§ Try it: Pick out every line in the data below that holds "chain".

§ The data:
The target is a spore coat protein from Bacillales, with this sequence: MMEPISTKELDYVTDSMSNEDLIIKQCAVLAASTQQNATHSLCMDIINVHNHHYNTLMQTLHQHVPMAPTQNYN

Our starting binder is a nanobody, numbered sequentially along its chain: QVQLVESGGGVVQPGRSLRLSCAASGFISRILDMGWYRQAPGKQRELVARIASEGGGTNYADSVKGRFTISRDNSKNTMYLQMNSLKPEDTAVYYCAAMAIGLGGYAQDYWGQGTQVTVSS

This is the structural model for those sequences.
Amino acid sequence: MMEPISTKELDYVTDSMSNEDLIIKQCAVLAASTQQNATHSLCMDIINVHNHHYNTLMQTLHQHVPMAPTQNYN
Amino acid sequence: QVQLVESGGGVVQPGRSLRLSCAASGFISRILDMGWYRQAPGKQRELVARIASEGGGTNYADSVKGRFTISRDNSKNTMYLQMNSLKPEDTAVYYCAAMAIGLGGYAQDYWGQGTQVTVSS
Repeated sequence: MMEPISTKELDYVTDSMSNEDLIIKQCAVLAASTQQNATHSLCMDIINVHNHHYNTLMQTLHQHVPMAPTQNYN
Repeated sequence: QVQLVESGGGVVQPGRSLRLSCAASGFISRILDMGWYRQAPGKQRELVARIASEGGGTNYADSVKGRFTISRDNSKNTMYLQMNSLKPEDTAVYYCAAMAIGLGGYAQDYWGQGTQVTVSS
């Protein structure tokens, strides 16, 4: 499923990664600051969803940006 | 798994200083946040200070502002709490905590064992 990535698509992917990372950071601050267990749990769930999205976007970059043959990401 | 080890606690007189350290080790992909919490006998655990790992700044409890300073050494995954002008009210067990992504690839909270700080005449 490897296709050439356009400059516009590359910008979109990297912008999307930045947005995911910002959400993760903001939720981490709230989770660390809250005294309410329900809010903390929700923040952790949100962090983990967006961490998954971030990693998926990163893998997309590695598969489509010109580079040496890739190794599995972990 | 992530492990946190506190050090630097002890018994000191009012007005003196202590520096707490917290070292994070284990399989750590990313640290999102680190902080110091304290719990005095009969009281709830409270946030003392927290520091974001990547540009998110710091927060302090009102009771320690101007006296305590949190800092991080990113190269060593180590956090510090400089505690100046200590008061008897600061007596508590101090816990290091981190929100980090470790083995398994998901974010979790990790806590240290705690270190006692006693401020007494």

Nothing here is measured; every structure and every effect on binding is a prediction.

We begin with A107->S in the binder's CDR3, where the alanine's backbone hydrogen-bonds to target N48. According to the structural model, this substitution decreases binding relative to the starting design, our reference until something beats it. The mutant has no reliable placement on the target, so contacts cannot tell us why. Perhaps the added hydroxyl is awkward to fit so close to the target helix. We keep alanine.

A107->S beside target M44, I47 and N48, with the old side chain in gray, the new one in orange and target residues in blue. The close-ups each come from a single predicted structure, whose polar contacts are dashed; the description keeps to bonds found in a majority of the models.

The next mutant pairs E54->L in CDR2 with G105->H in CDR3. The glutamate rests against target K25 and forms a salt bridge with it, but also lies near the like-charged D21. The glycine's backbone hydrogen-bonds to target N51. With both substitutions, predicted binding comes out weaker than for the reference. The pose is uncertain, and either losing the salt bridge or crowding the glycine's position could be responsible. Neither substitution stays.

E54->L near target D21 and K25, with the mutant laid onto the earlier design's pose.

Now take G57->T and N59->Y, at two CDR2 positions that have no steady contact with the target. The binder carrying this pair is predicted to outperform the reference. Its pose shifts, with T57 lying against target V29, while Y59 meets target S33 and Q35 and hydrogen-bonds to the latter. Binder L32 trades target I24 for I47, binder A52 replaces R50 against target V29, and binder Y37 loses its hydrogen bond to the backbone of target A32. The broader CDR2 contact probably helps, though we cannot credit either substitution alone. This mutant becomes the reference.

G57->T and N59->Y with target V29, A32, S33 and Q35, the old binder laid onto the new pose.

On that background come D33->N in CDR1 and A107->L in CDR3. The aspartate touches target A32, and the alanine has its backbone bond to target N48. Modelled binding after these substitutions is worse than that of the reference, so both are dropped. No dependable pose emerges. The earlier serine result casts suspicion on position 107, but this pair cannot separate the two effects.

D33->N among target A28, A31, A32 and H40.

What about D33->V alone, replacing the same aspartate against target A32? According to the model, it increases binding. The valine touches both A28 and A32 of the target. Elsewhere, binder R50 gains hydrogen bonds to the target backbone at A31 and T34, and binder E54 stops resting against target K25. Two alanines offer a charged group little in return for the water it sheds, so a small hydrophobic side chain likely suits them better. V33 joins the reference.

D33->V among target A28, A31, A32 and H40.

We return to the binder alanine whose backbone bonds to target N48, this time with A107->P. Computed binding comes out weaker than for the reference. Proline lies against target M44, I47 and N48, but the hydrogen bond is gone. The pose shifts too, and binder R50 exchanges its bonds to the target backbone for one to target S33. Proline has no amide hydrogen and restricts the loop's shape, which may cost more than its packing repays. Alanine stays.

§ Task result:
Our starting binder is a nanobody, numbered sequentially along its chain: QVQLVESGGGVVQPGRSLRLSCAASGFISRILDMGWYRQAPGKQRELVARIASEGGGTNYADSVKGRFTISRDNSKNTMYLQMNSLKPEDTAVYYCAAMAIGLGGYAQDYWGQGTQVTVSS
A107->S beside target M44, I47 and N48, with the old side chain in gray, the new one in orange and target residues in blue. The close-ups each come from a single predicted structure, whose polar contacts are dashed; the description keeps to bonds found in a majority of the models.
What about D33->V alone, replacing the same aspartate against target A32? According to the model, it increases binding. The valine touches both A28 and A32 of the target. Elsewhere, binder R50 gains hydrogen bonds to the target backbone at A31 and T34, and binder E54 stops resting against target K25. Two alanines offer a charged group little in return for the water it sheds, so a small hydrophobic side chain likely suits them better. V33 joins the reference.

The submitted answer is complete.